In recent years, elevated GGT measurements have proved to be effective early warning signs of other health risks such as atherosclerosis, stroke, type 2 diabetes, kidney disease and cancer.
Large population studies conducted in the US and around the world have identified increased risks of metabolic syndrome, including heart and cardiovascular diseases and diabetes, as well as cancer and all-cause mortality in both men and women.
When GGT concentrations exceeded the lowest 25% to 35% of normal population ranges, disease risks grow in proportion to increases in GGT. People faced increased disease risk once GGT rose above the “low-normal” range for their gender.
Medical researchers describe this phenomenon as a “dose-response relationship,” essentially, the higher the GGT concentration, the greater the risks of future diseases and premature mortality, even when GGT levels were still well-within “normal” laboratory ranges.
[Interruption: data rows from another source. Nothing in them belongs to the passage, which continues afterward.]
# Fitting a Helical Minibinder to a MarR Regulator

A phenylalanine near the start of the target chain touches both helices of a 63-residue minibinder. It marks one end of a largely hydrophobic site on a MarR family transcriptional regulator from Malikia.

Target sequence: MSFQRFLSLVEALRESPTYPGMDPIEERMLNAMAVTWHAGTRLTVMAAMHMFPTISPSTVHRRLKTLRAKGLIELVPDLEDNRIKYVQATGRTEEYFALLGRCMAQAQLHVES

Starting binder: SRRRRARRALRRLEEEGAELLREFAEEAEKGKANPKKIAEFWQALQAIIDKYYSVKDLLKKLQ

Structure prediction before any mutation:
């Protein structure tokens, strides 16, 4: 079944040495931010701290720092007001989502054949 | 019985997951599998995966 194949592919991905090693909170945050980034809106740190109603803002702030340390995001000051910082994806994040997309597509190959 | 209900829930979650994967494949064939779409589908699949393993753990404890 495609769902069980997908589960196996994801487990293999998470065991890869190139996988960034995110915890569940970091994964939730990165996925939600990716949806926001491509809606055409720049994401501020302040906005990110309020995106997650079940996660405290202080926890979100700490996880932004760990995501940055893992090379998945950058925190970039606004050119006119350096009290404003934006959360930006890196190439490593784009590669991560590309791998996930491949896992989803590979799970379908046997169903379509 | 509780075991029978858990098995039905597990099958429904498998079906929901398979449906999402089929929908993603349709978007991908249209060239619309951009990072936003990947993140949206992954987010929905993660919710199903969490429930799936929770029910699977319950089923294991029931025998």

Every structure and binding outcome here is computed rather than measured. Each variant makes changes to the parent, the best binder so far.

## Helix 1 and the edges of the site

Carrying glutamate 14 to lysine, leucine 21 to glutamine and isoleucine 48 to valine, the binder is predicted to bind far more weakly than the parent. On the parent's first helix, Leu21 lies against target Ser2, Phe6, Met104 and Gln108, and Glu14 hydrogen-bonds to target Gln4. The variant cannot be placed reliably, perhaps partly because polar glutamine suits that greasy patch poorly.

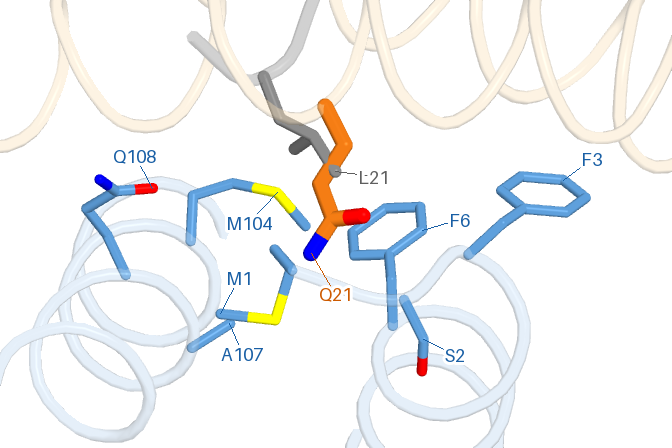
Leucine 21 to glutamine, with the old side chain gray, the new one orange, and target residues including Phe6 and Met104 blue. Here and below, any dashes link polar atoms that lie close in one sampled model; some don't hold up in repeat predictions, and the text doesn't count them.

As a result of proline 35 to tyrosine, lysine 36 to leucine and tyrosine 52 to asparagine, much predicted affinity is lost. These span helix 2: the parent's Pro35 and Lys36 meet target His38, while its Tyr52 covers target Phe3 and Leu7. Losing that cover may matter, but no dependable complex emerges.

The high end of normal GGT laboratory ranges are generally 50–70 U/L for men and 40–45 U/L for women. Although GGT correlates with other risk factors, most research has demonstrated that elevated GGT, independent of other risk factors, predicts increased disease risk and mortality.
Researchers have concluded this by studying large, free-living (i.e.,apparently healthy) populations from which they analyzed data covering multiple known risk factors.
Years later they compared health and mortality outcomes data gathered from health, hospital and death records. After stratifying the populations into smaller groups according to similar risk factors like age, sex, body mass index, smoking, cholesterol, alcohol consumption, and diet and exercise, the researchers were able to calculate that elevated GGT, even within normal laboratory ranges, presented significant additional risks, independent of those shared by individuals with similar baseline risk and health profiles.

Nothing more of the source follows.